Autonomic dysfunction is a common finding. Patients may experience wide fluctuations in blood pressure, profuse diaphoresis, peripheral vasoconstriction, tachyarrhythmias and bradyarrhythmias, cardiac conduction abnormalities, and orthostatic hypotension. Sudden death has been described.

What are the major anesthetic considerations for patients with Guillain-Barré syndrome?

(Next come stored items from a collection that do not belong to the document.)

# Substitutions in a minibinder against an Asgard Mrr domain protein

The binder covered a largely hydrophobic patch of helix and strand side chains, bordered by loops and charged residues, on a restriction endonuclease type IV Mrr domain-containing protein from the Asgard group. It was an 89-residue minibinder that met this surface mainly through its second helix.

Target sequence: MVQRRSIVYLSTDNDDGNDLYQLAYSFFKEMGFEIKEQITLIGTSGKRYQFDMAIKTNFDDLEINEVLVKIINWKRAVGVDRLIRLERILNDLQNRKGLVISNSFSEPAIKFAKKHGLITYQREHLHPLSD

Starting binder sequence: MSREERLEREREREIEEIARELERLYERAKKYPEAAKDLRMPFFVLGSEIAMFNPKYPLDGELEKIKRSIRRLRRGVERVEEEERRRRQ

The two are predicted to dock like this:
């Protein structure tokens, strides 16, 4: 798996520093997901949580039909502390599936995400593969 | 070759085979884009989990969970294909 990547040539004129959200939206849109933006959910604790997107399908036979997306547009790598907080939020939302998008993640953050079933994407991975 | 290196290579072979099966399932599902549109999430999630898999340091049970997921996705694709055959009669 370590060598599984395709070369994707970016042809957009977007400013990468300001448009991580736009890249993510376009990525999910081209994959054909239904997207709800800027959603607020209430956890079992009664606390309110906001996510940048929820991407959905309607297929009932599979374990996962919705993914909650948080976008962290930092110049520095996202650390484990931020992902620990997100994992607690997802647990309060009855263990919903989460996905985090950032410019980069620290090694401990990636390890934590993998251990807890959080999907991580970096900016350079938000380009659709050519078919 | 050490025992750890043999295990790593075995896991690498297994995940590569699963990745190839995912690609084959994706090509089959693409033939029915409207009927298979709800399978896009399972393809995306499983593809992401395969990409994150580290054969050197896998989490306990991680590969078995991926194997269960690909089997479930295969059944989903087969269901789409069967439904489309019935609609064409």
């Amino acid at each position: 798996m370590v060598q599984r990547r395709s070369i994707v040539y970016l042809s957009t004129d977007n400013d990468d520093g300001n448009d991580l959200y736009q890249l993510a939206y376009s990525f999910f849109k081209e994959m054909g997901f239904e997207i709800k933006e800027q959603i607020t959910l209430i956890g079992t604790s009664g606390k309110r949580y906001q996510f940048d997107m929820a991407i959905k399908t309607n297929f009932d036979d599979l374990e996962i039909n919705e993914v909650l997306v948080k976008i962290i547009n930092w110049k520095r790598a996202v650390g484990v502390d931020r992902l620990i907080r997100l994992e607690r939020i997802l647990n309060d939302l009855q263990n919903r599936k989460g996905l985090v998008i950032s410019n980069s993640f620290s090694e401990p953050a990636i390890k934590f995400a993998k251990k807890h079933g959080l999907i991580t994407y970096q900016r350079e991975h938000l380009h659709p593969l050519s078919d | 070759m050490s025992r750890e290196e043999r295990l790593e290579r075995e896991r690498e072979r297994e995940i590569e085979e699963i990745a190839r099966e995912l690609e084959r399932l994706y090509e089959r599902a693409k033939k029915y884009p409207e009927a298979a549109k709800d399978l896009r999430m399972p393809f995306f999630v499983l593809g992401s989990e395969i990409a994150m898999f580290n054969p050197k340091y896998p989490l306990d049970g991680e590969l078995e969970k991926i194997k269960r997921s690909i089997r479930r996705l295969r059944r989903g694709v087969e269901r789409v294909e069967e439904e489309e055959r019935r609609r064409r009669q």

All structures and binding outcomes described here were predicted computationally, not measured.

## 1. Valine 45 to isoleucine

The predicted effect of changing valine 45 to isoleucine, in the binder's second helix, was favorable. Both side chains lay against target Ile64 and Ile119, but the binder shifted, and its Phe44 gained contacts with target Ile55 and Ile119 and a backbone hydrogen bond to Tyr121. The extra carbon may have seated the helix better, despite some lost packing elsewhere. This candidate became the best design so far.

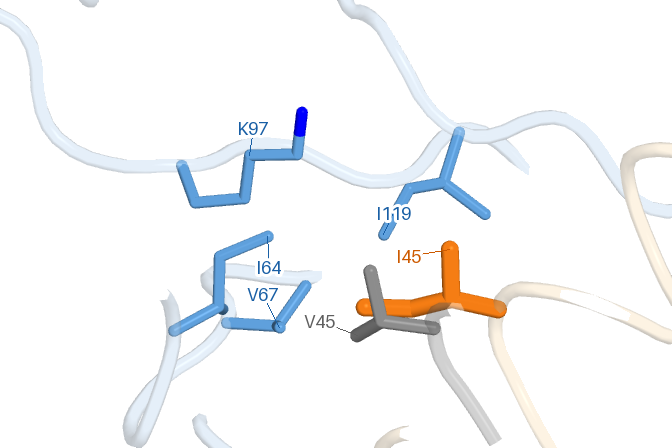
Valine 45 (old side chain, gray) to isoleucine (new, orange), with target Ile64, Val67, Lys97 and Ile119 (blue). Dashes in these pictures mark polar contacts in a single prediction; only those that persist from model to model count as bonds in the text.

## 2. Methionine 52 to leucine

Patients may not handle oral secretions well because of pharyngeal muscle weakness and have respiratory insufficiency secondary to intercostal muscle paralysis. Aspiration is a risk. Compensatory cardiovascular responses may be absent, and patients may become hypotensive, with mild blood loss or positive-pressure ventilation. Laryngoscopy may produce exaggerated increases in blood pressure. Responses to indirect-acting vasoactive drugs may also be exaggerated. Intraarterial blood pressure monitoring is recommended.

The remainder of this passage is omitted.